Наречённая прошептала ему своё имя — «Фаната Ландарус» — и поклялась в верности. Они вместе отправятся в бездну… они вместе уйдут во тьму… и если боги существуют, безбожник Варрон не будет одиноким.

* * *

— Загулявший изменник дома Ульпиев и его раб, — осипшее хрипение, ноющий от укуса палец и саднившие колени вытолкнули его в реальный мир. — Как мудры Боги, что привели их к твоему величеству до того, как те совершили бы непростительную глупость.

Вникая, не щадя усилий, в произошедшее, Магнус потряс головой. Место его падения наполнял ослепительный свет, в глазах отпечатались блики, вечерний бриз дёргал волосы. Это загробный мир? Или съехавшая крыша вернулась куда положено?
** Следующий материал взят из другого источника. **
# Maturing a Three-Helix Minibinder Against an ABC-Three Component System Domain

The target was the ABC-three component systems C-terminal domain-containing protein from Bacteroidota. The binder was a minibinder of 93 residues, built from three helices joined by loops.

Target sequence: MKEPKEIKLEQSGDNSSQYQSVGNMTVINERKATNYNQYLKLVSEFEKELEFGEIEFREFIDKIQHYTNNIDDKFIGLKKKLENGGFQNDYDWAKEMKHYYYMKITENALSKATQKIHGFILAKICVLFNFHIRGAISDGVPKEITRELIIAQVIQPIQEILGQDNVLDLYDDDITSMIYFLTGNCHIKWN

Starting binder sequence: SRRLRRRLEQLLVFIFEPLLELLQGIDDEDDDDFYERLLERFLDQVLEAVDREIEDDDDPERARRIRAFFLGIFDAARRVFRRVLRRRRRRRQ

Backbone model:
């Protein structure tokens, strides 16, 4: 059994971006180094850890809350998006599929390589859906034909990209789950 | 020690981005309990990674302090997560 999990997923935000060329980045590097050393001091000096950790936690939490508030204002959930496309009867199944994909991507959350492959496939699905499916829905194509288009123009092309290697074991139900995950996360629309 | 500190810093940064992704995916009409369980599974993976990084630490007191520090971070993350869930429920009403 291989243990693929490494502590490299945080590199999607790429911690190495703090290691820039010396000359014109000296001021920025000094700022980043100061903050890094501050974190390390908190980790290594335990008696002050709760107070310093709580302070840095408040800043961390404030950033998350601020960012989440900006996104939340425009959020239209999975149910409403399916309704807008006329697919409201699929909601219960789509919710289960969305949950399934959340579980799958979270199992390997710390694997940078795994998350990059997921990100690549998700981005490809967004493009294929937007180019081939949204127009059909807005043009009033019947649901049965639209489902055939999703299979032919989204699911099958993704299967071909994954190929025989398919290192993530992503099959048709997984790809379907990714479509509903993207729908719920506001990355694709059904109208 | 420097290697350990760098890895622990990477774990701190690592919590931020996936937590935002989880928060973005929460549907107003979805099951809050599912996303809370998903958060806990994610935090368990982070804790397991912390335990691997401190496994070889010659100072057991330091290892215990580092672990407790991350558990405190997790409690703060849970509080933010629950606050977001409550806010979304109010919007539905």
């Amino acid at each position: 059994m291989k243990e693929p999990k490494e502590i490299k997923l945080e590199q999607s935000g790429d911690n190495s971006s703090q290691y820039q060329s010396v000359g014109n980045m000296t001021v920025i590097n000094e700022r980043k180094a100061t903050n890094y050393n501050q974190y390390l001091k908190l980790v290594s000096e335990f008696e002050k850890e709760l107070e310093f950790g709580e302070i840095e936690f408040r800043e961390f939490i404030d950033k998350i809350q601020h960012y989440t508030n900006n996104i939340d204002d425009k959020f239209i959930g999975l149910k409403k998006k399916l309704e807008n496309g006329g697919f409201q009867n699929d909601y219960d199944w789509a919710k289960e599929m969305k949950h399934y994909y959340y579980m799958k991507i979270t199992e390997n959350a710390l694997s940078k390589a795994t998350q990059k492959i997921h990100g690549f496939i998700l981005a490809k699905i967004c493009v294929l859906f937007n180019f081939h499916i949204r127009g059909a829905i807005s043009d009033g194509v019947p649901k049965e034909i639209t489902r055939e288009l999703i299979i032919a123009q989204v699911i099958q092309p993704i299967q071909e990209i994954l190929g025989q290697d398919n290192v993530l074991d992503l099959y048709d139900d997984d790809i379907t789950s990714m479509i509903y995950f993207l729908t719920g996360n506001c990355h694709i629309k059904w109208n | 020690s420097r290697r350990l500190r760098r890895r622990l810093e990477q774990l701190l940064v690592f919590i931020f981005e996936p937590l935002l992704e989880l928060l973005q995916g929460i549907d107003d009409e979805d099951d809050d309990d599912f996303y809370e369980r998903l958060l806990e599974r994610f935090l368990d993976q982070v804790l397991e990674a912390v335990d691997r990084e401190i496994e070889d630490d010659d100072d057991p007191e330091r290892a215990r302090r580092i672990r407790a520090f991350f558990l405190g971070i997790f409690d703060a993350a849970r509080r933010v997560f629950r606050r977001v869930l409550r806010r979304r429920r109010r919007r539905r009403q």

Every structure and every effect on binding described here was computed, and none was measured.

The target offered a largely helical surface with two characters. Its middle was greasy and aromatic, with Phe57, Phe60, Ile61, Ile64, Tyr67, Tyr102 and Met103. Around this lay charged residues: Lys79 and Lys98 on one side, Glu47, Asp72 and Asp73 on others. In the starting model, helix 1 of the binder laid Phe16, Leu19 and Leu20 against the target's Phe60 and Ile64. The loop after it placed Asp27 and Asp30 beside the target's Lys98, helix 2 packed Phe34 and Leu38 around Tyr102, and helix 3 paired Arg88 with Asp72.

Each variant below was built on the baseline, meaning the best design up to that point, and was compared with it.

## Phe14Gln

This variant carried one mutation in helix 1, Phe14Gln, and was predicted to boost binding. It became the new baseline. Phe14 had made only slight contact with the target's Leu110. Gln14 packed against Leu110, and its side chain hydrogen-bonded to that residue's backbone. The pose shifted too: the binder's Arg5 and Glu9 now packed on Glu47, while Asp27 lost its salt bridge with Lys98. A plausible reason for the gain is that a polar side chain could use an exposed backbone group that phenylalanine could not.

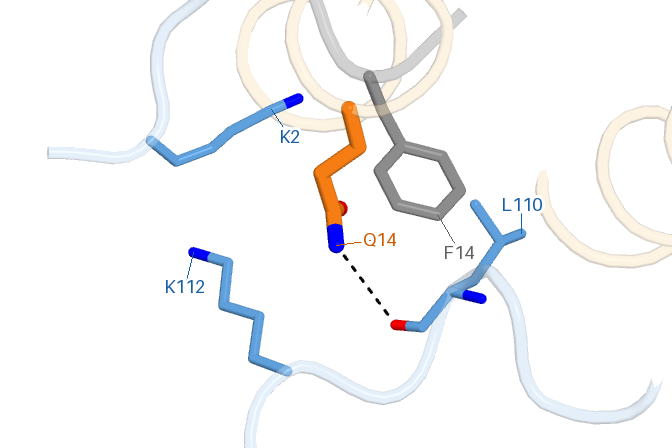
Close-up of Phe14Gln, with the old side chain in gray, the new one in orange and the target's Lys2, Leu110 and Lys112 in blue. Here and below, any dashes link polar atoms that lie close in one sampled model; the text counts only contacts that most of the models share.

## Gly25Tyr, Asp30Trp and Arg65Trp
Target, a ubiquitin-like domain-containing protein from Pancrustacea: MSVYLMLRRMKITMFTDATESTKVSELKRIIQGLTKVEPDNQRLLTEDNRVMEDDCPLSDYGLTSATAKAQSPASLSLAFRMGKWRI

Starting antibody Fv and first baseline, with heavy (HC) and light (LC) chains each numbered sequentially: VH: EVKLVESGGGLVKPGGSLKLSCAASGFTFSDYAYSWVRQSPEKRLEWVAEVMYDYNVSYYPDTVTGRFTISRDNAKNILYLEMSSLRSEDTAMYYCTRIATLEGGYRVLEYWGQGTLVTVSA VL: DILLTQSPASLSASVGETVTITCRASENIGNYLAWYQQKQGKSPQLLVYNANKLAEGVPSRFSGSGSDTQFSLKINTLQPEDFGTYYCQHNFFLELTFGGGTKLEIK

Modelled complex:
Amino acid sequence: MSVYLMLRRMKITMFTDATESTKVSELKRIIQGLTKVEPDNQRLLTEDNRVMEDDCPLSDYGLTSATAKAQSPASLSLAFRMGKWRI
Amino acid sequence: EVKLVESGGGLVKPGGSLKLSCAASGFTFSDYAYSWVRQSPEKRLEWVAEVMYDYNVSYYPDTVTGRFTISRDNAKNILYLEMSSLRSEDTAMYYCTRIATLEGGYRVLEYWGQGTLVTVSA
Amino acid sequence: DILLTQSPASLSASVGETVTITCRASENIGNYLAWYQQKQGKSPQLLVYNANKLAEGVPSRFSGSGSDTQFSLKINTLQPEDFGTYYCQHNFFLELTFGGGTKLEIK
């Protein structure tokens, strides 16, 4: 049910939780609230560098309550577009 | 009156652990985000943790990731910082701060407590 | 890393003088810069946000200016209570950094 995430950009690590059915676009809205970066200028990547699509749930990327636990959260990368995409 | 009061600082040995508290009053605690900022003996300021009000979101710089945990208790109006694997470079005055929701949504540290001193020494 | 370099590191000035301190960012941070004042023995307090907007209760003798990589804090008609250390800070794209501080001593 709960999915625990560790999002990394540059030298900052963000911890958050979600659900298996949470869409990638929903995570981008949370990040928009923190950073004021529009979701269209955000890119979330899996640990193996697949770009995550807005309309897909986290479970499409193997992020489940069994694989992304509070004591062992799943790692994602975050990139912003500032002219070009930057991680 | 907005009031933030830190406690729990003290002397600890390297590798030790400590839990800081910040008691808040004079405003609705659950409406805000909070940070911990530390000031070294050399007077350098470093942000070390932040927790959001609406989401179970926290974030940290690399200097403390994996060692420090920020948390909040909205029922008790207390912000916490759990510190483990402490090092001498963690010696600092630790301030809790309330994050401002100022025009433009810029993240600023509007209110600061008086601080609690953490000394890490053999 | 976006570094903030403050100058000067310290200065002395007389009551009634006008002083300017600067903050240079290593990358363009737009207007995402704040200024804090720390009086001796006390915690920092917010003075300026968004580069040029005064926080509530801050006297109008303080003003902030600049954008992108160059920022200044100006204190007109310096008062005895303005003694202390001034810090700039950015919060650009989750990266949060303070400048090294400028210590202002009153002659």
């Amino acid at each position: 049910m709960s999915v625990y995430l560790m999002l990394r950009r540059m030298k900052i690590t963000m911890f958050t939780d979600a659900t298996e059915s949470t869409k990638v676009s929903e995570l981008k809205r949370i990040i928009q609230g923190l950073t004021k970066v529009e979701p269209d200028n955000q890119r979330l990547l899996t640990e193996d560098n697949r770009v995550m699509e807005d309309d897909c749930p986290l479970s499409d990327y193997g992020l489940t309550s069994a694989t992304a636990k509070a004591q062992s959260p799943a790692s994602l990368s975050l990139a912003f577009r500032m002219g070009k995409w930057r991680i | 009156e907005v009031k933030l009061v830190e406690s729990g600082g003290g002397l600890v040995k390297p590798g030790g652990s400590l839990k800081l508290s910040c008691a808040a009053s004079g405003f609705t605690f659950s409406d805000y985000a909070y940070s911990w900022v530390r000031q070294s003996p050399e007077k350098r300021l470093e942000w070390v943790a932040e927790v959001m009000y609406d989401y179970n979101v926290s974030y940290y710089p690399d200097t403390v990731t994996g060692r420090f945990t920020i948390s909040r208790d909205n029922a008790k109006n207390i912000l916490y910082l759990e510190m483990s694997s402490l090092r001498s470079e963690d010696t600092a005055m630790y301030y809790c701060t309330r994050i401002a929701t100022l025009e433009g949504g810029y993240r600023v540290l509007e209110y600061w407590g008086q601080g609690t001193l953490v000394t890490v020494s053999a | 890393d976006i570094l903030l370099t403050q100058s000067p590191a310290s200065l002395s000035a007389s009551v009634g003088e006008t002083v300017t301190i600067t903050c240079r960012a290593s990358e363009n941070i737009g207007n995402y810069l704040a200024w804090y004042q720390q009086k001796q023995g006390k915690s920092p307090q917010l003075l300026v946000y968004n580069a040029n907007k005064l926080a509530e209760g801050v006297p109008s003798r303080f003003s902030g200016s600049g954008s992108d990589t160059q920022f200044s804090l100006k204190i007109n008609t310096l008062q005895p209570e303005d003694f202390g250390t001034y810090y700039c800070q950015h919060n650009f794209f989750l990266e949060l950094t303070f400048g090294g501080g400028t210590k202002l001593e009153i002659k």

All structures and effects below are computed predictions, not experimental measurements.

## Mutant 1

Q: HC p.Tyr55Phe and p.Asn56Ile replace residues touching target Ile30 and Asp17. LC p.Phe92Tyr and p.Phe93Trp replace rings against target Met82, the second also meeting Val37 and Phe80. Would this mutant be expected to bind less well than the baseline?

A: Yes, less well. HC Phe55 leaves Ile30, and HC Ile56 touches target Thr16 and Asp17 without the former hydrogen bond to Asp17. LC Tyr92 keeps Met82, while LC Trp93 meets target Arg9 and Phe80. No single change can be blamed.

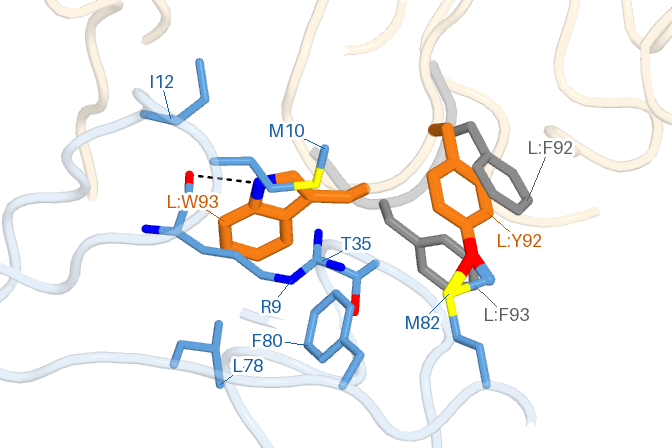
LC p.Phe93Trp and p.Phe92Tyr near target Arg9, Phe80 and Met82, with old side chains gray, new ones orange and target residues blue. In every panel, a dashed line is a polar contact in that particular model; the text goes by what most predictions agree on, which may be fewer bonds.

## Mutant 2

— Мы ожидали и диссидентов с острова тимьянов, — сказал вроде бы старший брат, но могла быть и галлюцинация. — Где они?

Грохнул сухой кашель.

— В тоннеле не меньше шести запасных ходов, вероятно, заморские крысы уползли по одному из них. Чего ожидать? Грызуны, не люди, о божественный, — выдал, если не изменяла память, архиликтор Руфио собственной тупорылой персоной. Магнус приоткрыл веки, но глаза его баснословно медленно привыкали к слепящему свету.

«Это опять какой-то кошмар? Ты показываешь его, чтобы я окончательно сбрендил?» — дева в свадебном платье не ответила, казалось, её и не было здесь. В правом глазу зарябила крошечная точка. Голова лежала на шее неподъёмной связкой костей, хрящей и жил, натянутых струной.